Recommended Textbooks and Resources

• Leslie Lamport, The TLA+ Hyperbook.

• Leslie Lamport, Specifiying Systems. 2002

• Daniel Kroening and Ofer Strichman, Decision Procedures: An Algorithmic Point of View, 2016.

• K. Rustan M. Leino, Program Proofs, 2023. Preprint available here.

Grading Schema

The final grade is combined from the following components:

• Homework Assignments: 30%

  • Homework 1: TLA+: 10%

  • Homework 2: SAT and SMT: 10%

  • Homework 3: Dafny: 10%

• Theory Quizzes: 30%

  • Quiz 1 (Week 7, 1 hour): First-Order Logic and TLA+: 15%

  • Quiz 2 (Week 12, 1 hour): SAT, SMT, and Deductive Verification: 15%

• Research Project: 40%.

  • Initial project proposal: 5% (why the problem is interesting, why feasible)

  • Code quality: 5% (well-documented, corresponds to the text in the report)

  • Written report: 10% (evaluated based on structure, clarity)

  • Presentation: 10% (you should be able to explain your design choices)

  • Self- and peer evaluation: 10% (based on the peer feedback in case of teams of two)

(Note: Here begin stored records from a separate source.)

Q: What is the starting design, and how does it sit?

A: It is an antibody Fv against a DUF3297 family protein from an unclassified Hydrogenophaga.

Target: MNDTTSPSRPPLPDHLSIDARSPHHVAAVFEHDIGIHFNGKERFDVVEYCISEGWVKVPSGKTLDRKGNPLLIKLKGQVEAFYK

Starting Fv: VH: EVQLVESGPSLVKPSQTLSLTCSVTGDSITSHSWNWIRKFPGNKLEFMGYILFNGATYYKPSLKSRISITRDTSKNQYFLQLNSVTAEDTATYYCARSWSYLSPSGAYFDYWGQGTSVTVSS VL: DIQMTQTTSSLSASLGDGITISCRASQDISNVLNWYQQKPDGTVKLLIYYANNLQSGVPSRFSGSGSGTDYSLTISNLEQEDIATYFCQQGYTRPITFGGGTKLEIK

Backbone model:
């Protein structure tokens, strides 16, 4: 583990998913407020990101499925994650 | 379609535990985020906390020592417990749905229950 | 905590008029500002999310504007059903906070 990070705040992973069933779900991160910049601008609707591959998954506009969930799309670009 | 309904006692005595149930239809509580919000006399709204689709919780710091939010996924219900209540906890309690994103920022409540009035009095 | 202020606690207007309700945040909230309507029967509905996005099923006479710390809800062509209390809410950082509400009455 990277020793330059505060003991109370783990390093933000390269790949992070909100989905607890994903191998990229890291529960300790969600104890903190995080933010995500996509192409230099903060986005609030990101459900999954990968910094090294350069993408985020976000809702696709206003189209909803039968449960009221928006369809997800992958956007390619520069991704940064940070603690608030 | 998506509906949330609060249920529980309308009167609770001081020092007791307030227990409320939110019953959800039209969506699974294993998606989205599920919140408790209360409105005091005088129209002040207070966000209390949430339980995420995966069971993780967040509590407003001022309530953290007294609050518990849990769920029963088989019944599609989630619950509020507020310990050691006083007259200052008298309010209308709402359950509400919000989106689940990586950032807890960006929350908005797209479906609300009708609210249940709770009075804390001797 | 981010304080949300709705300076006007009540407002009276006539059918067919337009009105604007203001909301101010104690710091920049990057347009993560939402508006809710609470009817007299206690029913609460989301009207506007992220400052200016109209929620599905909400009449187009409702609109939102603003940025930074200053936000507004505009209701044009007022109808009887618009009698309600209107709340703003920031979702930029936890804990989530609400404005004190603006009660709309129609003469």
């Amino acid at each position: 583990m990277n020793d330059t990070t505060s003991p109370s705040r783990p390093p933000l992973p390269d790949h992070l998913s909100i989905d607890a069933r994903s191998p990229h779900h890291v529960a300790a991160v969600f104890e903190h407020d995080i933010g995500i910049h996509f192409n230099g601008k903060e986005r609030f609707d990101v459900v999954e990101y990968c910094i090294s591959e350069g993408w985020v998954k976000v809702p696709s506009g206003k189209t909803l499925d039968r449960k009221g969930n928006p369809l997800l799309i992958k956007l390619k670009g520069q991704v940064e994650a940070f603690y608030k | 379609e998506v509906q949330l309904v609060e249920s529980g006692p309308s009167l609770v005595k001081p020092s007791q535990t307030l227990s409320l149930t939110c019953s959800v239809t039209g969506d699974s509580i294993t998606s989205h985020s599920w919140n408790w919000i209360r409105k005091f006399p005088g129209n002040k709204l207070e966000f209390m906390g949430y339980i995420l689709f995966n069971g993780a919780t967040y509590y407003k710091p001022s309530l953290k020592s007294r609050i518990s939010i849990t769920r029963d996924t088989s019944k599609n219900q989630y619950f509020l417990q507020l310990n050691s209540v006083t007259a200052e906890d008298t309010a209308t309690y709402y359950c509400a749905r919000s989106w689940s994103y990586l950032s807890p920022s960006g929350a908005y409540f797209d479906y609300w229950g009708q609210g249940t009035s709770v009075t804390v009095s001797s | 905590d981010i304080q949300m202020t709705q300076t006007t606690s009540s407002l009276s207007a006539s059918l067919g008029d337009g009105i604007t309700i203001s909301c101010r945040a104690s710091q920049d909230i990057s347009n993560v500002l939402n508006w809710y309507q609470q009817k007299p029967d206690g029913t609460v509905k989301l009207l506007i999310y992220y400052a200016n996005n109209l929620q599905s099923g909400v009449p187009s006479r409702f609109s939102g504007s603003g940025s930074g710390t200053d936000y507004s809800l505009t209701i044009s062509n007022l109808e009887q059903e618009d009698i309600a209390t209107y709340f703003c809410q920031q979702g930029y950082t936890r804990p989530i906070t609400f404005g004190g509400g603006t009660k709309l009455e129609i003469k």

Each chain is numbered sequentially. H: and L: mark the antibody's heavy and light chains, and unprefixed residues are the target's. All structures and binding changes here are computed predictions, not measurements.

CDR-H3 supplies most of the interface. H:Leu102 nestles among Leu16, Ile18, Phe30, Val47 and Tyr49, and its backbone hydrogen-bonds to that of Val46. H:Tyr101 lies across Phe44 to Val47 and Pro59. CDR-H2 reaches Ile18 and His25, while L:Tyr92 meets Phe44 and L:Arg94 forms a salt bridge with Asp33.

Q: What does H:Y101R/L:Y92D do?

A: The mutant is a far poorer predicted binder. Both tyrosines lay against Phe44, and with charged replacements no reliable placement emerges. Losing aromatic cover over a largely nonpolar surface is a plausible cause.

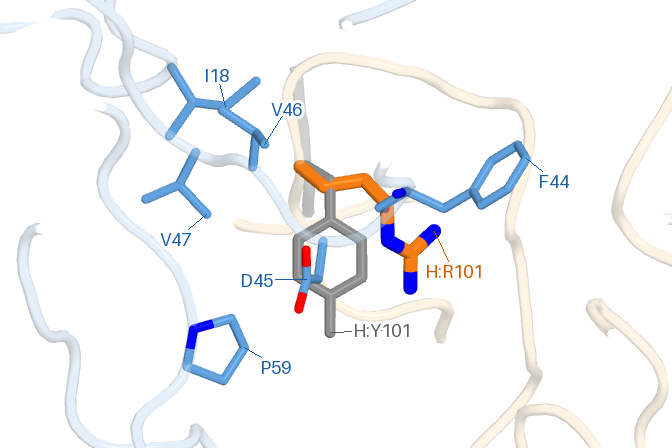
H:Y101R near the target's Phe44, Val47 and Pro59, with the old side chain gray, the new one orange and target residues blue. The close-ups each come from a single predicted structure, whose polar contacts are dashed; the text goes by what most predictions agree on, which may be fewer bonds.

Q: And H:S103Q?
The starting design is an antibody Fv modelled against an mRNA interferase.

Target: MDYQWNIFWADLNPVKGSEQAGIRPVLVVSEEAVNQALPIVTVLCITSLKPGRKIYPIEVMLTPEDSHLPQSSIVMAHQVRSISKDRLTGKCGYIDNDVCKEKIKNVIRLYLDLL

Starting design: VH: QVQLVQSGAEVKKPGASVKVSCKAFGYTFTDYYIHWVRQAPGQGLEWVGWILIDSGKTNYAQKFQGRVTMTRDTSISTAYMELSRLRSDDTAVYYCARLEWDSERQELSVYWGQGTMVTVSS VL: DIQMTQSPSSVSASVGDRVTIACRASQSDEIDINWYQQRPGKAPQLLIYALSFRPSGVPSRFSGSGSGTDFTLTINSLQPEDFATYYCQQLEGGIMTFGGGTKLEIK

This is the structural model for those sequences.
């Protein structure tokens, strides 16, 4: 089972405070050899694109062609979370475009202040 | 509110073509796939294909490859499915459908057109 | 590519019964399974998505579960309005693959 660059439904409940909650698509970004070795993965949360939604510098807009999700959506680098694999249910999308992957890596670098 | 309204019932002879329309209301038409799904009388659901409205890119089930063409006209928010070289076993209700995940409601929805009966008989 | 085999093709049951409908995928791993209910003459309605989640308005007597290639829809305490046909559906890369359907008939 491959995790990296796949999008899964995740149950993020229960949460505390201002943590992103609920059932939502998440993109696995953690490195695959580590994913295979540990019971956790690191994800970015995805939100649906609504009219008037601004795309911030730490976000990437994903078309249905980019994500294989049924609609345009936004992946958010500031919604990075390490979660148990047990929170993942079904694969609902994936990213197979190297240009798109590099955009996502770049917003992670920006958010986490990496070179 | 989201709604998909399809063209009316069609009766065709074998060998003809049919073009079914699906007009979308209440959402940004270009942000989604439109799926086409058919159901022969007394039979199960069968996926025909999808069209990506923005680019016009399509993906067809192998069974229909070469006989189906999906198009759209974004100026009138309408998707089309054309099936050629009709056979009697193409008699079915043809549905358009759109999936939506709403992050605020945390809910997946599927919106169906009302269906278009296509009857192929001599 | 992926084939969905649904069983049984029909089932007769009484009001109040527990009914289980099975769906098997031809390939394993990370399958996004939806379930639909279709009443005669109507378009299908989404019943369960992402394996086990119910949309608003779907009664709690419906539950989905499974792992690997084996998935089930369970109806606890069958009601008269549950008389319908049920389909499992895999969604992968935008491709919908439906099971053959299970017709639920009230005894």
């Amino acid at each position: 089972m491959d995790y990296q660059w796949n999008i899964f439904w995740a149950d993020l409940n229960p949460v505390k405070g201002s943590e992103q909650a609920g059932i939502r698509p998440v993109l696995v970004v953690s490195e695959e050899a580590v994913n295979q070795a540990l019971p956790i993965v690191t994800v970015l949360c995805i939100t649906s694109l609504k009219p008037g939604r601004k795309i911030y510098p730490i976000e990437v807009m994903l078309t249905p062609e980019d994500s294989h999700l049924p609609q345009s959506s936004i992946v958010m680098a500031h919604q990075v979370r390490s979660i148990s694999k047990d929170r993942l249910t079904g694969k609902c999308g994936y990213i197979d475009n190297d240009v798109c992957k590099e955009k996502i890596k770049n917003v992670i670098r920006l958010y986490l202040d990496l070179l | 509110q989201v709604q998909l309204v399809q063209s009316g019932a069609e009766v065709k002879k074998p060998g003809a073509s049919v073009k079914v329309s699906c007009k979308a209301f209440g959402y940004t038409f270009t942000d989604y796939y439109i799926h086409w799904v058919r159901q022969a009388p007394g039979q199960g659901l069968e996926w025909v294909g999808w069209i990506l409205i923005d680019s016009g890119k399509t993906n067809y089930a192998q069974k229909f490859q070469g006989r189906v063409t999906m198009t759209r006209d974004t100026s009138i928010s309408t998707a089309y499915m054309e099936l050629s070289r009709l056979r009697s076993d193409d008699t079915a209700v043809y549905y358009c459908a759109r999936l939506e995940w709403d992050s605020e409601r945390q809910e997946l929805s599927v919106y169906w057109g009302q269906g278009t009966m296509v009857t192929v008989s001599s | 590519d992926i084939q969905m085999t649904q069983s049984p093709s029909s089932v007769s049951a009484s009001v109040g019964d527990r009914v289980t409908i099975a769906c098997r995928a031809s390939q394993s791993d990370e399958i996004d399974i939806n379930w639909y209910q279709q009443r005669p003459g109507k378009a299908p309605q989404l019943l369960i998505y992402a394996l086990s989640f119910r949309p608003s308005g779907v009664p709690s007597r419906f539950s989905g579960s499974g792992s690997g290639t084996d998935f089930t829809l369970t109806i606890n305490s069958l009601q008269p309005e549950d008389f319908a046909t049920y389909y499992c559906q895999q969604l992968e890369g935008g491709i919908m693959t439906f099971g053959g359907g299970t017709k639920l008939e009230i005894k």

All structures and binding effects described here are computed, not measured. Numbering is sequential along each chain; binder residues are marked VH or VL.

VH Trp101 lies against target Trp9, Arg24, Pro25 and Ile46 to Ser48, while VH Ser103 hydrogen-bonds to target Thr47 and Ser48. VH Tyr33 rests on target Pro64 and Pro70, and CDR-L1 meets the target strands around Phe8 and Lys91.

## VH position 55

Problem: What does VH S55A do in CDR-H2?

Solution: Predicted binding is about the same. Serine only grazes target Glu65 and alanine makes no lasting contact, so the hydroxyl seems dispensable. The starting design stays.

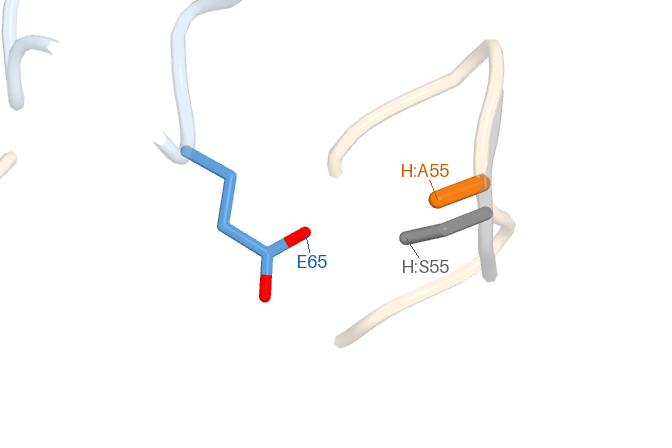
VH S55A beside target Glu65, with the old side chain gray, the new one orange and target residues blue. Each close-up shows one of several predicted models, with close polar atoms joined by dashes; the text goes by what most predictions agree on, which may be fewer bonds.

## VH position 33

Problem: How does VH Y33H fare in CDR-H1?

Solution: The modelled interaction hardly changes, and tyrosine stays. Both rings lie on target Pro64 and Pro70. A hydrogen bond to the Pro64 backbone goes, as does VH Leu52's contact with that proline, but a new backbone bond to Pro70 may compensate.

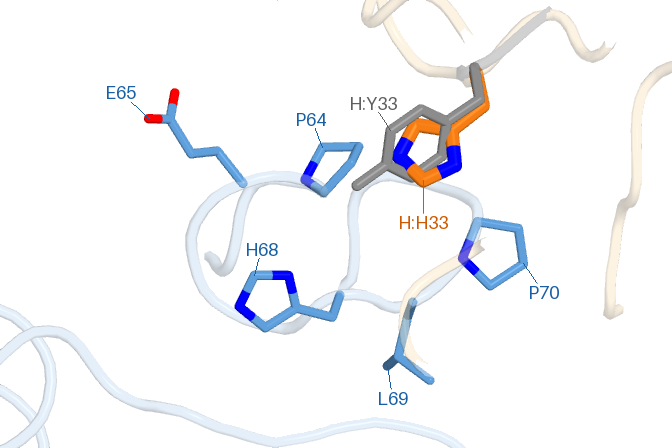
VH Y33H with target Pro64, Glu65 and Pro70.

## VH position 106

The following cutoffs will be used to determine letter grades. In the ranges below, x stands for your total score at the end of the semester. Final scores near a cutoff will be individually considered for the next higher grade. Plus(+) and minus(-) grades will also be given; their cutoffs will be determined at the end of the semester.

Score	Grade
88 ≤ x < 100	A
75 ≤ x < 88	B
60 ≤ x < 75	C
50 ≤ x < 60	D
0 ≤ x < 50	F

Grades are not curved. It is theoretically possible for everyone in the class to get an A (or an F). Your final grade depends only on your own final score and not on that of others.